### Brief:
Return the listing below exactly as it stands. Pictures stay out.

### The input:

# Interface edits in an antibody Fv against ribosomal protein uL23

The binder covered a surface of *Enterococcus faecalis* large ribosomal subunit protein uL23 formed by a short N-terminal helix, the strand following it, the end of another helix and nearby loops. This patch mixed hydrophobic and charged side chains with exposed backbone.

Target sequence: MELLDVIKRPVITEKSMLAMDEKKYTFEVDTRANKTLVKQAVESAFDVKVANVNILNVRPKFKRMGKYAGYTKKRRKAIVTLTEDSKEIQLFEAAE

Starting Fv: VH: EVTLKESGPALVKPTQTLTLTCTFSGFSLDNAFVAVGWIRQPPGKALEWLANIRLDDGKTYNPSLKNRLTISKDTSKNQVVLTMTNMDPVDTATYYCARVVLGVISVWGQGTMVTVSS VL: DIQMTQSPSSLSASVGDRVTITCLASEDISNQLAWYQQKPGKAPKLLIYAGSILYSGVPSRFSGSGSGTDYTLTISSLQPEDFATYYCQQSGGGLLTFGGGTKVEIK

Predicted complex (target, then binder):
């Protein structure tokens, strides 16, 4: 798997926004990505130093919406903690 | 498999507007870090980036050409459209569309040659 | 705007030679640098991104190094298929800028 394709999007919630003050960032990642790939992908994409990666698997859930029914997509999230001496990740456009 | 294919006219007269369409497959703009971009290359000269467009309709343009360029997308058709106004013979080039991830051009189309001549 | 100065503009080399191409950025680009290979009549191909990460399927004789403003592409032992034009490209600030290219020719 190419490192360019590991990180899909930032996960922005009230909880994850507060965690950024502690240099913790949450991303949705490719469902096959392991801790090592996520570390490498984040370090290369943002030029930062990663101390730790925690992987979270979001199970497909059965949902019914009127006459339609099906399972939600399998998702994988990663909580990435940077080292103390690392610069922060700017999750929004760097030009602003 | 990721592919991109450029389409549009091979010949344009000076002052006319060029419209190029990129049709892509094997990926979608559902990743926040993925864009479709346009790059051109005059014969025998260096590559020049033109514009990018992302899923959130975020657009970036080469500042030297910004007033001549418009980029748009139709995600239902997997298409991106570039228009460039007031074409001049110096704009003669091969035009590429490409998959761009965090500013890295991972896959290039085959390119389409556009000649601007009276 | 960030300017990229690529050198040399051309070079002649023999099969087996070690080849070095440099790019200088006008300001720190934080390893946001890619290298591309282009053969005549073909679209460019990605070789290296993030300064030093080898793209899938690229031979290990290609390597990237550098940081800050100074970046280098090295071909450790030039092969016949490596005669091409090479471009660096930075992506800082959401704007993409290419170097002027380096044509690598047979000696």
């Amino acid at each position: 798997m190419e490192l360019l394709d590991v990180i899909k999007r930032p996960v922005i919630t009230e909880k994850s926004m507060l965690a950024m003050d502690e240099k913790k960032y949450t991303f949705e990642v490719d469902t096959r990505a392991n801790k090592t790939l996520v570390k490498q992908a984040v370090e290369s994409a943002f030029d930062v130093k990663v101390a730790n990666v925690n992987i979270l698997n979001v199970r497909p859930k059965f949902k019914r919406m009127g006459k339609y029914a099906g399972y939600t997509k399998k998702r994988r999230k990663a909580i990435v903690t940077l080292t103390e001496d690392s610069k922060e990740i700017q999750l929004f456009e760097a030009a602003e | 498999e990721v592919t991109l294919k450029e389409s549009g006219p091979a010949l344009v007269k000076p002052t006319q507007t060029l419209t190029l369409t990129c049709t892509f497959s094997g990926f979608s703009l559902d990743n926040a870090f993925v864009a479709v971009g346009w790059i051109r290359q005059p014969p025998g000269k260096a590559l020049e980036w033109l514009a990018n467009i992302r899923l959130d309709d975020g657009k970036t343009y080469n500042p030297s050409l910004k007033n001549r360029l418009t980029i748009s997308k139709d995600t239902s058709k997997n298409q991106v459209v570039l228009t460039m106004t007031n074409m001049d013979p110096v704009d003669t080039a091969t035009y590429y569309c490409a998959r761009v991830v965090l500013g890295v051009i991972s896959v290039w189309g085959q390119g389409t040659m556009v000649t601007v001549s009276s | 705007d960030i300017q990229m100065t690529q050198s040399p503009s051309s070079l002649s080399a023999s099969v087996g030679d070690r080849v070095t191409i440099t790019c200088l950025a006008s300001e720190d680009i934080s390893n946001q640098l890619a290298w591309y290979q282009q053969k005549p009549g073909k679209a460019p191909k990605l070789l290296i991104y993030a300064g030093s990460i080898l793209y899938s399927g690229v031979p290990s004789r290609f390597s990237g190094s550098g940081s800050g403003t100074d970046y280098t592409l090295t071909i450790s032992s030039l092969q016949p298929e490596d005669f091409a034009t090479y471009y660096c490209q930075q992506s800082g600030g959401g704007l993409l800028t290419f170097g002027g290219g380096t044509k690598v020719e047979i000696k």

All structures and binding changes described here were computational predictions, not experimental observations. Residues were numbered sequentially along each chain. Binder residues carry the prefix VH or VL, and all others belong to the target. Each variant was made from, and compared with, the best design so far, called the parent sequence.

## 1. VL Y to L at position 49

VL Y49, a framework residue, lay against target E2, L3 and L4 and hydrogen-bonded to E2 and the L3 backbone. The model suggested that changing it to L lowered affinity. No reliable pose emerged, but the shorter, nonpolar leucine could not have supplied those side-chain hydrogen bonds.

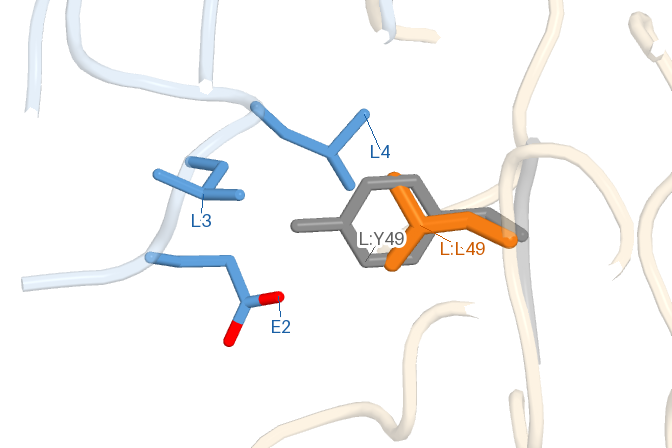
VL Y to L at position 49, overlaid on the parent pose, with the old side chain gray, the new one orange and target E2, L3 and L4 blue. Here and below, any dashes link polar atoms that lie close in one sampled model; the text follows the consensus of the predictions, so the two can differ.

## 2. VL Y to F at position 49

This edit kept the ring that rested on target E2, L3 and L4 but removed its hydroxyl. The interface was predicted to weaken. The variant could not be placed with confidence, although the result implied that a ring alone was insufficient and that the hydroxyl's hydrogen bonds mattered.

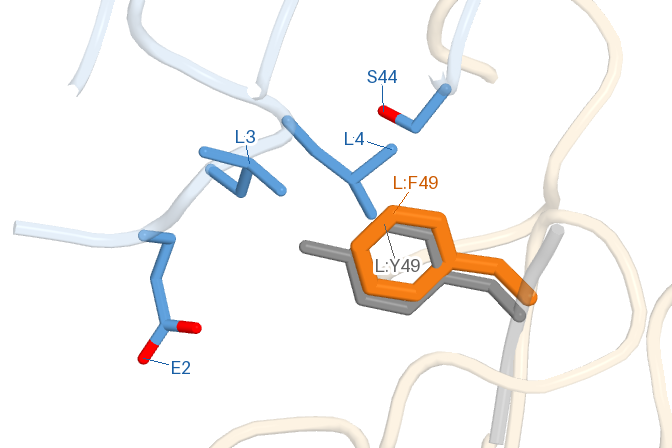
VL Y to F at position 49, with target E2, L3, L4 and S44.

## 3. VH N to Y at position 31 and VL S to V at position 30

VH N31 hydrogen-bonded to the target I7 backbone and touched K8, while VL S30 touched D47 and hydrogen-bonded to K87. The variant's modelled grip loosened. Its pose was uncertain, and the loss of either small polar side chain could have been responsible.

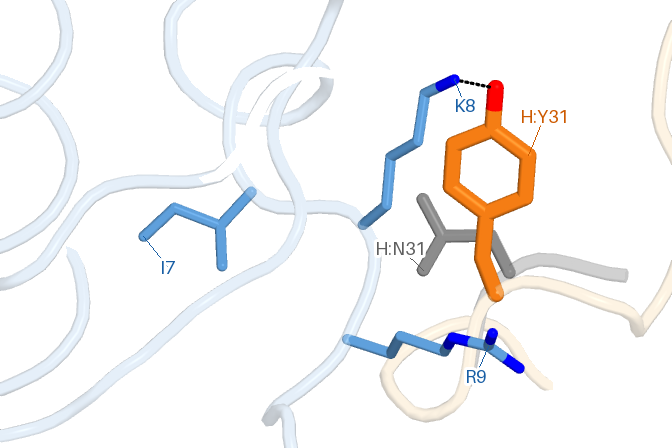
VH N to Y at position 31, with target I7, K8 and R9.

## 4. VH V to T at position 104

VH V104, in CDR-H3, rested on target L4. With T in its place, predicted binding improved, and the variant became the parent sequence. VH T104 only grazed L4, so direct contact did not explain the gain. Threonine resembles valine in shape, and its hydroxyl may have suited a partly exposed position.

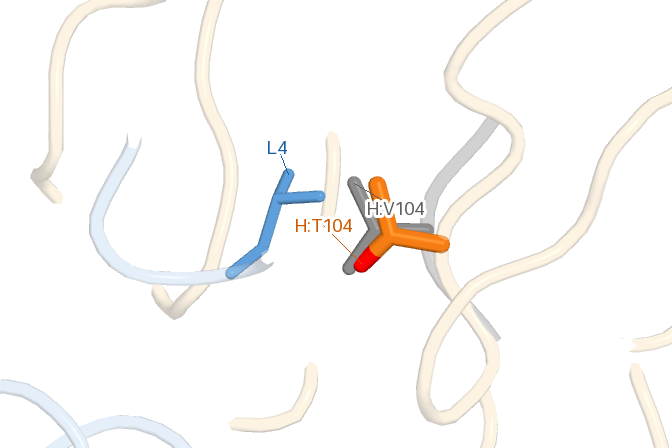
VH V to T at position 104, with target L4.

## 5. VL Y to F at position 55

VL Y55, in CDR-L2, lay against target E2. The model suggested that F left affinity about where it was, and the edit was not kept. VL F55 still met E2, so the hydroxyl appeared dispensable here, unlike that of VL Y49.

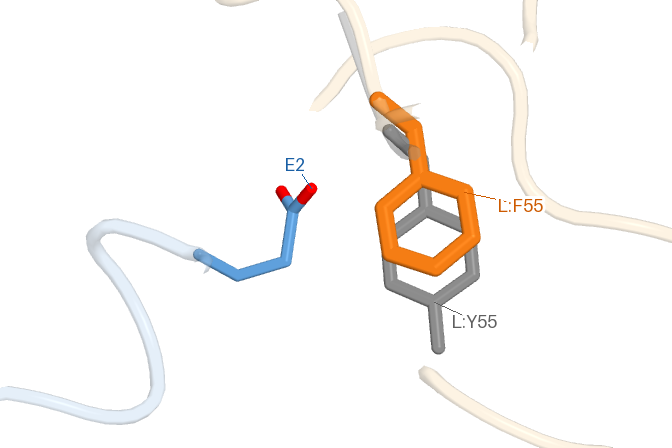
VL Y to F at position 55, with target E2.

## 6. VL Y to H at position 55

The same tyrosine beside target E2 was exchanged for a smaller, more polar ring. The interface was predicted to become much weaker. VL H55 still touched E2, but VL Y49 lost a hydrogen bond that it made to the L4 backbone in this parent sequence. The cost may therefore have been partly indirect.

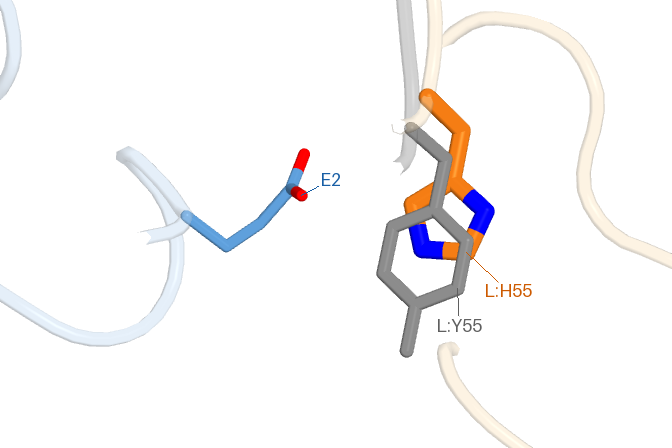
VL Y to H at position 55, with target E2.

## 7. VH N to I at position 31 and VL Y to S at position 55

### Solution to the exercise:
# Interface edits in an antibody Fv against ribosomal protein uL23

The binder covered a surface of *Enterococcus faecalis* large ribosomal subunit protein uL23 formed by a short N-terminal helix, the strand following it, the end of another helix and nearby loops. This patch mixed hydrophobic and charged side chains with exposed backbone.

Target sequence: MELLDVIKRPVITEKSMLAMDEKKYTFEVDTRANKTLVKQAVESAFDVKVANVNILNVRPKFKRMGKYAGYTKKRRKAIVTLTEDSKEIQLFEAAE

Starting Fv: VH: EVTLKESGPALVKPTQTLTLTCTFSGFSLDNAFVAVGWIRQPPGKALEWLANIRLDDGKTYNPSLKNRLTISKDTSKNQVVLTMTNMDPVDTATYYCARVVLGVISVWGQGTMVTVSS VL: DIQMTQSPSSLSASVGDRVTITCLASEDISNQLAWYQQKPGKAPKLLIYAGSILYSGVPSRFSGSGSGTDYTLTISSLQPEDFATYYCQQSGGGLLTFGGGTKVEIK

Predicted complex (target, then binder):
């Protein structure tokens, strides 16, 4: 798997926004990505130093919406903690 | 498999507007870090980036050409459209569309040659 | 705007030679640098991104190094298929800028 394709999007919630003050960032990642790939992908994409990666698997859930029914997509999230001496990740456009 | 294919006219007269369409497959703009971009290359000269467009309709343009360029997308058709106004013979080039991830051009189309001549 | 100065503009080399191409950025680009290979009549191909990460399927004789403003592409032992034009490209600030290219020719 190419490192360019590991990180899909930032996960922005009230909880994850507060965690950024502690240099913790949450991303949705490719469902096959392991801790090592996520570390490498984040370090290369943002030029930062990663101390730790925690992987979270979001199970497909059965949902019914009127006459339609099906399972939600399998998702994988990663909580990435940077080292103390690392610069922060700017999750929004760097030009602003 | 990721592919991109450029389409549009091979010949344009000076002052006319060029419209190029990129049709892509094997990926979608559902990743926040993925864009479709346009790059051109005059014969025998260096590559020049033109514009990018992302899923959130975020657009970036080469500042030297910004007033001549418009980029748009139709995600239902997997298409991106570039228009460039007031074409001049110096704009003669091969035009590429490409998959761009965090500013890295991972896959290039085959390119389409556009000649601007009276 | 960030300017990229690529050198040399051309070079002649023999099969087996070690080849070095440099790019200088006008300001720190934080390893946001890619290298591309282009053969005549073909679209460019990605070789290296993030300064030093080898793209899938690229031979290990290609390597990237550098940081800050100074970046280098090295071909450790030039092969016949490596005669091409090479471009660096930075992506800082959401704007993409290419170097002027380096044509690598047979000696």
């Amino acid at each position: 798997m190419e490192l360019l394709d590991v990180i899909k999007r930032p996960v922005i919630t009230e909880k994850s926004m507060l965690a950024m003050d502690e240099k913790k960032y949450t991303f949705e990642v490719d469902t096959r990505a392991n801790k090592t790939l996520v570390k490498q992908a984040v370090e290369s994409a943002f030029d930062v130093k990663v101390a730790n990666v925690n992987i979270l698997n979001v199970r497909p859930k059965f949902k019914r919406m009127g006459k339609y029914a099906g399972y939600t997509k399998k998702r994988r999230k990663a909580i990435v903690t940077l080292t103390e001496d690392s610069k922060e990740i700017q999750l929004f456009e760097a030009a602003e | 498999e990721v592919t991109l294919k450029e389409s549009g006219p091979a010949l344009v007269k000076p002052t006319q507007t060029l419209t190029l369409t990129c049709t892509f497959s094997g990926f979608s703009l559902d990743n926040a870090f993925v864009a479709v971009g346009w790059i051109r290359q005059p014969p025998g000269k260096a590559l020049e980036w033109l514009a990018n467009i992302r899923l959130d309709d975020g657009k970036t343009y080469n500042p030297s050409l910004k007033n001549r360029l418009t980029i748009s997308k139709d995600t239902s058709k997997n298409q991106v459209v570039l228009t460039m106004t007031n074409m001049d013979p110096v704009d003669t080039a091969t035009y590429y569309c490409a998959r761009v991830v965090l500013g890295v051009i991972s896959v290039w189309g085959q390119g389409t040659m556009v000649t601007v001549s009276s | 705007d960030i300017q990229m100065t690529q050198s040399p503009s051309s070079l002649s080399a023999s099969v087996g030679d070690r080849v070095t191409i440099t790019c200088l950025a006008s300001e720190d680009i934080s390893n946001q640098l890619a290298w591309y290979q282009q053969k005549p009549g073909k679209a460019p191909k990605l070789l290296i991104y993030a300064g030093s990460i080898l793209y899938s399927g690229v031979p290990s004789r290609f390597s990237g190094s550098g940081s800050g403003t100074d970046y280098t592409l090295t071909i450790s032992s030039l092969q016949p298929e490596d005669f091409a034009t090479y471009y660096c490209q930075q992506s800082g600030g959401g704007l993409l800028t290419f170097g002027g290219g380096t044509k690598v020719e047979i000696k």

All structures and binding changes described here were computational predictions, not experimental observations. Residues were numbered sequentially along each chain. Binder residues carry the prefix VH or VL, and all others belong to the target. Each variant was made from, and compared with, the best design so far, called the parent sequence.

## 1. VL Y to L at position 49

VL Y49, a framework residue, lay against target E2, L3 and L4 and hydrogen-bonded to E2 and the L3 backbone. The model suggested that changing it to L lowered affinity. No reliable pose emerged, but the shorter, nonpolar leucine could not have supplied those side-chain hydrogen bonds.

VL Y to L at position 49, overlaid on the parent pose, with the old side chain gray, the new one orange and target E2, L3 and L4 blue. Here and below, any dashes link polar atoms that lie close in one sampled model; the text follows the consensus of the predictions, so the two can differ.

## 2. VL Y to F at position 49

This edit kept the ring that rested on target E2, L3 and L4 but removed its hydroxyl. The interface was predicted to weaken. The variant could not be placed with confidence, although the result implied that a ring alone was insufficient and that the hydroxyl's hydrogen bonds mattered.

VL Y to F at position 49, with target E2, L3, L4 and S44.

## 3. VH N to Y at position 31 and VL S to V at position 30

VH N31 hydrogen-bonded to the target I7 backbone and touched K8, while VL S30 touched D47 and hydrogen-bonded to K87. The variant's modelled grip loosened. Its pose was uncertain, and the loss of either small polar side chain could have been responsible.

VH N to Y at position 31, with target I7, K8 and R9.

## 4. VH V to T at position 104

VH V104, in CDR-H3, rested on target L4. With T in its place, predicted binding improved, and the variant became the parent sequence. VH T104 only grazed L4, so direct contact did not explain the gain. Threonine resembles valine in shape, and its hydroxyl may have suited a partly exposed position.

VH V to T at position 104, with target L4.

## 5. VL Y to F at position 55

VL Y55, in CDR-L2, lay against target E2. The model suggested that F left affinity about where it was, and the edit was not kept. VL F55 still met E2, so the hydroxyl appeared dispensable here, unlike that of VL Y49.

VL Y to F at position 55, with target E2.

## 6. VL Y to H at position 55

The same tyrosine beside target E2 was exchanged for a smaller, more polar ring. The interface was predicted to become much weaker. VL H55 still touched E2, but VL Y49 lost a hydrogen bond that it made to the L4 backbone in this parent sequence. The cost may therefore have been partly indirect.

VL Y to H at position 55, with target E2.

## 7. VH N to I at position 31 and VL Y to S at position 55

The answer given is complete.